On slicing pizza, by Rachel Crowell

Imagine serving homemade pizza to a group of children with strong preferences about crust and toppings. All children in the group will be aware of the amount of pizza given to each child. You wonder: Is there a way you can slice the pizza that will result in equal-sized pieces with different properties based on what each child wants?  Yes (an example is pictured above). A recent article in New Scientist describes how mathematics--specifically monohedral disk tiling--can help you tackle this problem in a few simple steps, as shown in the chart below:

First, you must decide on an odd number of sides that you want each of your pieces of pizza to have. The curved pieces are described by the number of sides they have. For example, if you want to cut the pizza into five-sided slices, your slices with be 5-gons. This pattern continues. Joel Haddley told New Scientist, "Mathematically there is no limit whatsoever" to the number of sides your slices can have, but the logistics of exceeding 9-gon slices may be challenging.

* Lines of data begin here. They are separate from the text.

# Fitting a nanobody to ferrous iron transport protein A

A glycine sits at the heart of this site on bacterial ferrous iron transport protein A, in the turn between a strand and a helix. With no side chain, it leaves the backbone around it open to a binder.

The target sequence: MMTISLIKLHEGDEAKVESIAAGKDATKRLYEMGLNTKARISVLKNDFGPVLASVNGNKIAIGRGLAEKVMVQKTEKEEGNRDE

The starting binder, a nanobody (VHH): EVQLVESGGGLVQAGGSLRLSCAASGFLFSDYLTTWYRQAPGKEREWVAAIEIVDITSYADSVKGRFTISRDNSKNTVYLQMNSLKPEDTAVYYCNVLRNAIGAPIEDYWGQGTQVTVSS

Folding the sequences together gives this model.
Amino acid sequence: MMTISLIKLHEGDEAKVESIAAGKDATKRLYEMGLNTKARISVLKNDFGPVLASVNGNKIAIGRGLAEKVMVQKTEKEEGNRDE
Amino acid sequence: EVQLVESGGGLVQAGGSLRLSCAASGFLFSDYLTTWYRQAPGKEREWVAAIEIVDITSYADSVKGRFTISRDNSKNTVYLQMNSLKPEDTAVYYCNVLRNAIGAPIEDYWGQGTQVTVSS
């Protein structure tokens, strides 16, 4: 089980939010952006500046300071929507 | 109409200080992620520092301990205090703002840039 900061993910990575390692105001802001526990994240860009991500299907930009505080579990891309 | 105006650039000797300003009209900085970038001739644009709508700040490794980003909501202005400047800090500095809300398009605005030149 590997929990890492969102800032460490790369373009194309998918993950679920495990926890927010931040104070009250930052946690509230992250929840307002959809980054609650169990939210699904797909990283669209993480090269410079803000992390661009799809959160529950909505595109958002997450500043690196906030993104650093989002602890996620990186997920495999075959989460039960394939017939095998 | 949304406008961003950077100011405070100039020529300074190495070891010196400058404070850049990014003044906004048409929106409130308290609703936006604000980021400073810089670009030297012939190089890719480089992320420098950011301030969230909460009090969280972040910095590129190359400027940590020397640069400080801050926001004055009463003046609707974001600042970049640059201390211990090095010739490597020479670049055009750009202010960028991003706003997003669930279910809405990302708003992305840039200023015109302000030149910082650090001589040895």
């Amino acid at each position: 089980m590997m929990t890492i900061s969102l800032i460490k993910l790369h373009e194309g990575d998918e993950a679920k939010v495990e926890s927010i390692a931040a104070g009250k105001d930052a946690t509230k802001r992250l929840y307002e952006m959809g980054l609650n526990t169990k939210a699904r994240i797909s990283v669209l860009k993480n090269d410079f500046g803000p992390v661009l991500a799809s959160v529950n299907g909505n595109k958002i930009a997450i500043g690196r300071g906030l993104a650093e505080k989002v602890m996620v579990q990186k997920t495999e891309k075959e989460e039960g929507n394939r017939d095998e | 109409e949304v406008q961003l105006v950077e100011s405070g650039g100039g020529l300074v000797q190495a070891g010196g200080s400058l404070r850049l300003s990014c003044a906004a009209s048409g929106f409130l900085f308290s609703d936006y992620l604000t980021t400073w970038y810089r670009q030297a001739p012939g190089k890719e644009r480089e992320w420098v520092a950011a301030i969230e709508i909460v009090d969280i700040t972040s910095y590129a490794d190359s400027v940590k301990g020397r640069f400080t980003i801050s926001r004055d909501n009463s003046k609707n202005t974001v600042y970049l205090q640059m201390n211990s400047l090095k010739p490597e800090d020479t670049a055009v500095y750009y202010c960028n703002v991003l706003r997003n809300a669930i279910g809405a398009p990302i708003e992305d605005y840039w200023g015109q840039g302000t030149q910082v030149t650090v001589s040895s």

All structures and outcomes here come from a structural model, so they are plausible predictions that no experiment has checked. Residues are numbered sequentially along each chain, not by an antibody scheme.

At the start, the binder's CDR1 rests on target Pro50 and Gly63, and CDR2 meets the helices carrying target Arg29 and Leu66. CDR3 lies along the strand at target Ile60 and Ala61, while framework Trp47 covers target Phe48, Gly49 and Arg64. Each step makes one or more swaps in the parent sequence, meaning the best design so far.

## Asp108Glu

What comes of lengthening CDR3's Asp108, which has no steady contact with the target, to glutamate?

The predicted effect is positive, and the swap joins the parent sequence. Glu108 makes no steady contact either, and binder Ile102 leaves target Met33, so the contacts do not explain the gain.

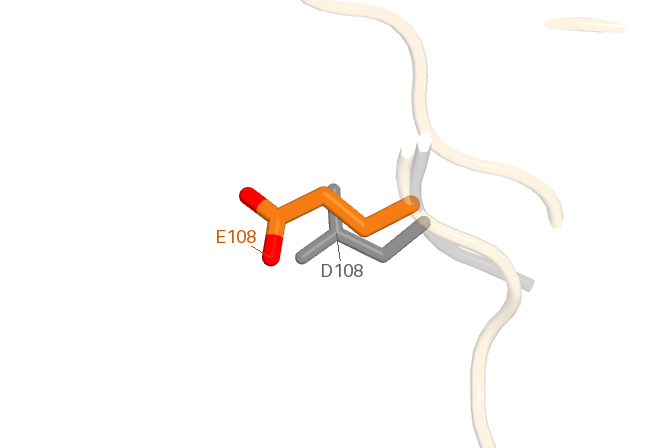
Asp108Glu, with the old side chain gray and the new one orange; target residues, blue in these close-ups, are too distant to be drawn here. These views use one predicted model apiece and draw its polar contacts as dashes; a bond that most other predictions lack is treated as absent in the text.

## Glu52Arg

Once you have decided on the number of sides for your pieces, the next step is to grab your already-cooked pizza and start slicing. Starting at one side of the pizza, cut in a curved pattern to the opposite side of the pizza. Starting from another side of the pizza, make another cut to the side of the pizza opposite the side where you started your second cut. Repeat this step until the number of curved cuts you have made is equal to the number of sides you want your slices to have. For example, if you want 7-gon slices, make seven such cuts. Next, divide each slice in half. The resulting number of identically-shaped slices will be four times the number of sides your slices have. For example, if you cut a pizza into 7-gon slices using this method, you will end up with 28 identically-shaped pieces. If you want to make the pizza-consumption experience even more thrilling for your young guests, you can create eccentrically-shaped pieces by slicing a wedge out of one corner of each shape.

Haddley told New Scientist that while he has used the results of his work with colleague Stephen Worsley to slice real pizzas, he is unsure if there are other applications of their results.  For now, we can all at least rest assured that there are ways to divide a pizza equally among people who want their slices to have different properties.

I dare you to try this interesting technique the next time it’s your turn to slice a pizza.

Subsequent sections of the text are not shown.